Si ces critiques hardis ne respectent pas en saint Augustin, un des plus grands Pères de l’Église, ils devraient au moins rendre hommage à la profonde connaissance des divines Écrilures, qu’on admire presque à chaque page de ses œuvres. Comment peut-on supposer un instant que l’auteur du savant livre De Consensu Evangelistarum n’ait pas remarqué ces différences, n’ont pas échappé à MM. Lardner, Michaelis, Hopp, Hum et autres Crompires ?
Je ne puis donc que répéter l’opinion énoncée dans la préface sur saint Marc, que je viens d’indiquer, opinion adoptée aussi par les savants auteurs de la traduction italienne de ma Bible.
Saint Marc, écrivant à Rome et pour les Romains, ne perdait pas de vue pour qui il écrivait.
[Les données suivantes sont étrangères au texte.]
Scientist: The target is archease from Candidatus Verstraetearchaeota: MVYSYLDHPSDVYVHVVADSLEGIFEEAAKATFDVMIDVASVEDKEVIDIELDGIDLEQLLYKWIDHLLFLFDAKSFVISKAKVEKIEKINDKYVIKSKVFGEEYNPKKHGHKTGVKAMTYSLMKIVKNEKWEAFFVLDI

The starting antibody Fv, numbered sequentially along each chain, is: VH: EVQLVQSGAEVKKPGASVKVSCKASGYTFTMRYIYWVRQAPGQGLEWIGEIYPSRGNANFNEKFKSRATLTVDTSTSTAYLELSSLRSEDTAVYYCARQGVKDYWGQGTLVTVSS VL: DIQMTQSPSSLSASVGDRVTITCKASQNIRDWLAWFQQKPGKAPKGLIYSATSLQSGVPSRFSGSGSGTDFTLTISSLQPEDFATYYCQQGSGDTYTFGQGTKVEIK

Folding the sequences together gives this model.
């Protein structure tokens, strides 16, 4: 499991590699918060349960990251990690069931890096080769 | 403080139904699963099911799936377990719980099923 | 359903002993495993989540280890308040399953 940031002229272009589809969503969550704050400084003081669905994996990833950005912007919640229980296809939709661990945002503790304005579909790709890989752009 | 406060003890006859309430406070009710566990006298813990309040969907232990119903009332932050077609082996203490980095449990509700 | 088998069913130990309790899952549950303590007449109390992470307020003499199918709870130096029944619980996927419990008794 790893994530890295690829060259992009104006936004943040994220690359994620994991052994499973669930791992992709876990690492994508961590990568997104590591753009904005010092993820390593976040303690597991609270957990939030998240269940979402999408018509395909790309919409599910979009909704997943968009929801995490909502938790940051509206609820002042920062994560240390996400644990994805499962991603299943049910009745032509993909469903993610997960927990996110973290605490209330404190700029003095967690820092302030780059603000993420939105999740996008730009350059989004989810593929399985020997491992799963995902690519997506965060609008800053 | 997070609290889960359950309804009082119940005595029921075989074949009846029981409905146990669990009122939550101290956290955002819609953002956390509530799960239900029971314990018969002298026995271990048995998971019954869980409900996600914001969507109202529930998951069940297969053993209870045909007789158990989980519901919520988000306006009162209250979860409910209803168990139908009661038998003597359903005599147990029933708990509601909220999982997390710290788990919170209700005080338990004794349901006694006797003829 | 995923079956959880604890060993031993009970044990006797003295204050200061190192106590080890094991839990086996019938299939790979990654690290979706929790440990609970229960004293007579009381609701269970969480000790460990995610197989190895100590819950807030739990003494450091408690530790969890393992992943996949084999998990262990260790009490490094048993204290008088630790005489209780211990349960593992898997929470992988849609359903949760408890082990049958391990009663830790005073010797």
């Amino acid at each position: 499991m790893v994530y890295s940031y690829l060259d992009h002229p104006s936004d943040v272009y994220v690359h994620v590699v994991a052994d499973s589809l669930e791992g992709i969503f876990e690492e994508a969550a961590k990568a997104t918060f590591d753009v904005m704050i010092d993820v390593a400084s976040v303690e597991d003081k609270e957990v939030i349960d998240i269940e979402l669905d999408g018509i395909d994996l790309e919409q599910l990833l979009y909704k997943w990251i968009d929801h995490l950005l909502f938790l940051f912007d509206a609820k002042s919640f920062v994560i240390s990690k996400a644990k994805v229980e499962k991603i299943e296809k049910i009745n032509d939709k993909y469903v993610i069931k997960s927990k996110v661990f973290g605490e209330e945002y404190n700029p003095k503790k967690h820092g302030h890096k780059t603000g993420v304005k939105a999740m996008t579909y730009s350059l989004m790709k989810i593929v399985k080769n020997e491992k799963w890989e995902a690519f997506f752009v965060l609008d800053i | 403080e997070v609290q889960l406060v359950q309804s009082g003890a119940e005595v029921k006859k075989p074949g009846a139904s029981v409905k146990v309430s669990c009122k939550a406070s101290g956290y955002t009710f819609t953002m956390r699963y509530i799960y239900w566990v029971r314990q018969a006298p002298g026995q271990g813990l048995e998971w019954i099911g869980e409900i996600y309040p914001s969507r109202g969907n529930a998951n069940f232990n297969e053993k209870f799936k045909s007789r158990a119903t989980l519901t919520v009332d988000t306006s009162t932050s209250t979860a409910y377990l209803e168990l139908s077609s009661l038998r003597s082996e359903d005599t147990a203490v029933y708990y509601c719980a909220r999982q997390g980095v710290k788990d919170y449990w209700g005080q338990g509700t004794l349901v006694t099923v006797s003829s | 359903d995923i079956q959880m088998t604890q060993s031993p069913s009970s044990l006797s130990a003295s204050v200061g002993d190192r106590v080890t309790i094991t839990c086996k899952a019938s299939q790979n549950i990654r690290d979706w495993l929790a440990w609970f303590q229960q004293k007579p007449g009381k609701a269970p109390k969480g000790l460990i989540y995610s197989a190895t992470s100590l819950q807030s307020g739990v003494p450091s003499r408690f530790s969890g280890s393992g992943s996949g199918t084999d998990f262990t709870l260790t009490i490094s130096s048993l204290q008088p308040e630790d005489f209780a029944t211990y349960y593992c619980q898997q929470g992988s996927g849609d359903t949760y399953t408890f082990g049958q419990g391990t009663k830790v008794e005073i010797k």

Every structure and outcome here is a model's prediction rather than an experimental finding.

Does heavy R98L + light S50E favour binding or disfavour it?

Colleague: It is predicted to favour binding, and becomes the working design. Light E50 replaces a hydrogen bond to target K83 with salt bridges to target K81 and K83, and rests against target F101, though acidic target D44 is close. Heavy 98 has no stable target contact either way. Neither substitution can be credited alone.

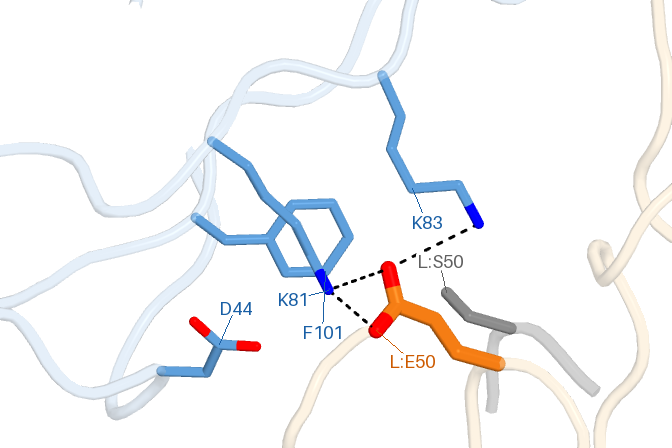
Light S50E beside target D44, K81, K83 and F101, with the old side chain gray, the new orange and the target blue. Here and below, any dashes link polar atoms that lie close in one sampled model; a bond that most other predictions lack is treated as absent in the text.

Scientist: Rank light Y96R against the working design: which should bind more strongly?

Il avait sous les yeux l’Évangile de saint Matthieu, composé principalement pour les Juifs, et rédigé originairement en syrojérusalémite ; il l’abrégeait autant que cela convenait à ses vues, et en reproduisait quelquefois jusqu’aux expressions. Sa manière de rapporter la dispute touchant le divorce en est une preuve. Cf. S. Marc (Marc 10.3), suivants avec S. Matth. (Matthieu 19.3), suivants Il élaguait ce qu’il ne jugeait pas nécessaire à dire, et ajoutait tout ce qui pouvait compléter son récit. Souvent il explique ce que les Romains n’auraient pas compris aussi bien que les Juifs, auxquels saint Matthieu a effectivement épargné ces explications. Ainsi il les avertit au chapitre 7.2, que manger communibus manibus, veut dire : manger sans se laver les mains. Ch. 12.42, il les prévient que le lepton, petite monnaie de la Judée, valait un quadrans romain. Ch. 15.42, il leur explique ce que les Hébreux entendaient par le mot parasceve : c’est, dit-il, la veille de leur sabbat, etc.
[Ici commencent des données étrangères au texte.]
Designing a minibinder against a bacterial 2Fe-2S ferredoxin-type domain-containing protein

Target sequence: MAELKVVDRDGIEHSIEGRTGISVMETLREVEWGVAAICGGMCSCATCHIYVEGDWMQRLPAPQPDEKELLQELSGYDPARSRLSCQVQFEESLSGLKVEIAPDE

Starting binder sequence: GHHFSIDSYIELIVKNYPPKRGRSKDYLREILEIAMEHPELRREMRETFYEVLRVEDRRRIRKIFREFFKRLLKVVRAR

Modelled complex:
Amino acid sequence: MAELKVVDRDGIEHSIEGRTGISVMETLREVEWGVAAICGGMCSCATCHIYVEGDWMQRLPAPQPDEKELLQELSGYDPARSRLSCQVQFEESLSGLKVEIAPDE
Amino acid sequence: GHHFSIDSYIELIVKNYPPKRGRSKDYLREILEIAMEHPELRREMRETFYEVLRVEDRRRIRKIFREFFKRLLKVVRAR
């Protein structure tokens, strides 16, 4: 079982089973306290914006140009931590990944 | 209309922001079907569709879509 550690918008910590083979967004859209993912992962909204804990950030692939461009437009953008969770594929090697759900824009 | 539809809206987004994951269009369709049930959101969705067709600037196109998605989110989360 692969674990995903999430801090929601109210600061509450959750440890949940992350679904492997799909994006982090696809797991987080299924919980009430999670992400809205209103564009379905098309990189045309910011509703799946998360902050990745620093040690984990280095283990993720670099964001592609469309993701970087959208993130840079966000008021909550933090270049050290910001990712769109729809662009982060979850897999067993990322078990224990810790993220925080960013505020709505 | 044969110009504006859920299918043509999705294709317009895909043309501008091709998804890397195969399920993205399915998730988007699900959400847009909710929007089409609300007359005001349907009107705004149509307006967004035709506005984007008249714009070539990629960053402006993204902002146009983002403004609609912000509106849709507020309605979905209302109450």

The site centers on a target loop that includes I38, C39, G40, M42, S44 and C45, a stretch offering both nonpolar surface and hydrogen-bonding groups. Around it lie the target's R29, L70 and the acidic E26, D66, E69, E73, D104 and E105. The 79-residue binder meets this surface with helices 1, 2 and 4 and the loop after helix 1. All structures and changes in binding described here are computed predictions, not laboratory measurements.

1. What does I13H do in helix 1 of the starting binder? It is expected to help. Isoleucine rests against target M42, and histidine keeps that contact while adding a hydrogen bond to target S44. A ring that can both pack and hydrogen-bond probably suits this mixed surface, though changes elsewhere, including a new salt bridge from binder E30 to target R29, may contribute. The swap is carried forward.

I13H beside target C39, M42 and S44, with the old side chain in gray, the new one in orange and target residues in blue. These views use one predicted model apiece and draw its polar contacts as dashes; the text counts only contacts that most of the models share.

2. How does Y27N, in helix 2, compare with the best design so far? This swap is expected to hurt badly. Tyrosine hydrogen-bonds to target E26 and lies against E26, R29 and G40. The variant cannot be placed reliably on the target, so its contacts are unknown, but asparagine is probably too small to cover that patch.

Si l’on ne veut pas regarder saint Marc comme l’abréviateur de saint Matthieu, il restera toujours constant qu’il n’avait pas besoin de répéter ce parasite quacumque ex causa aux Romains, qui n’avaient pas à s’occuper de ce que pensaient et pratiquaient les pharisiens. M. Duach, Du divorce dans la Synagogue, pages 83, et note S, pages 222-224
Jean-Marc, cousin de Barnabé. Voyez Jean-Marc.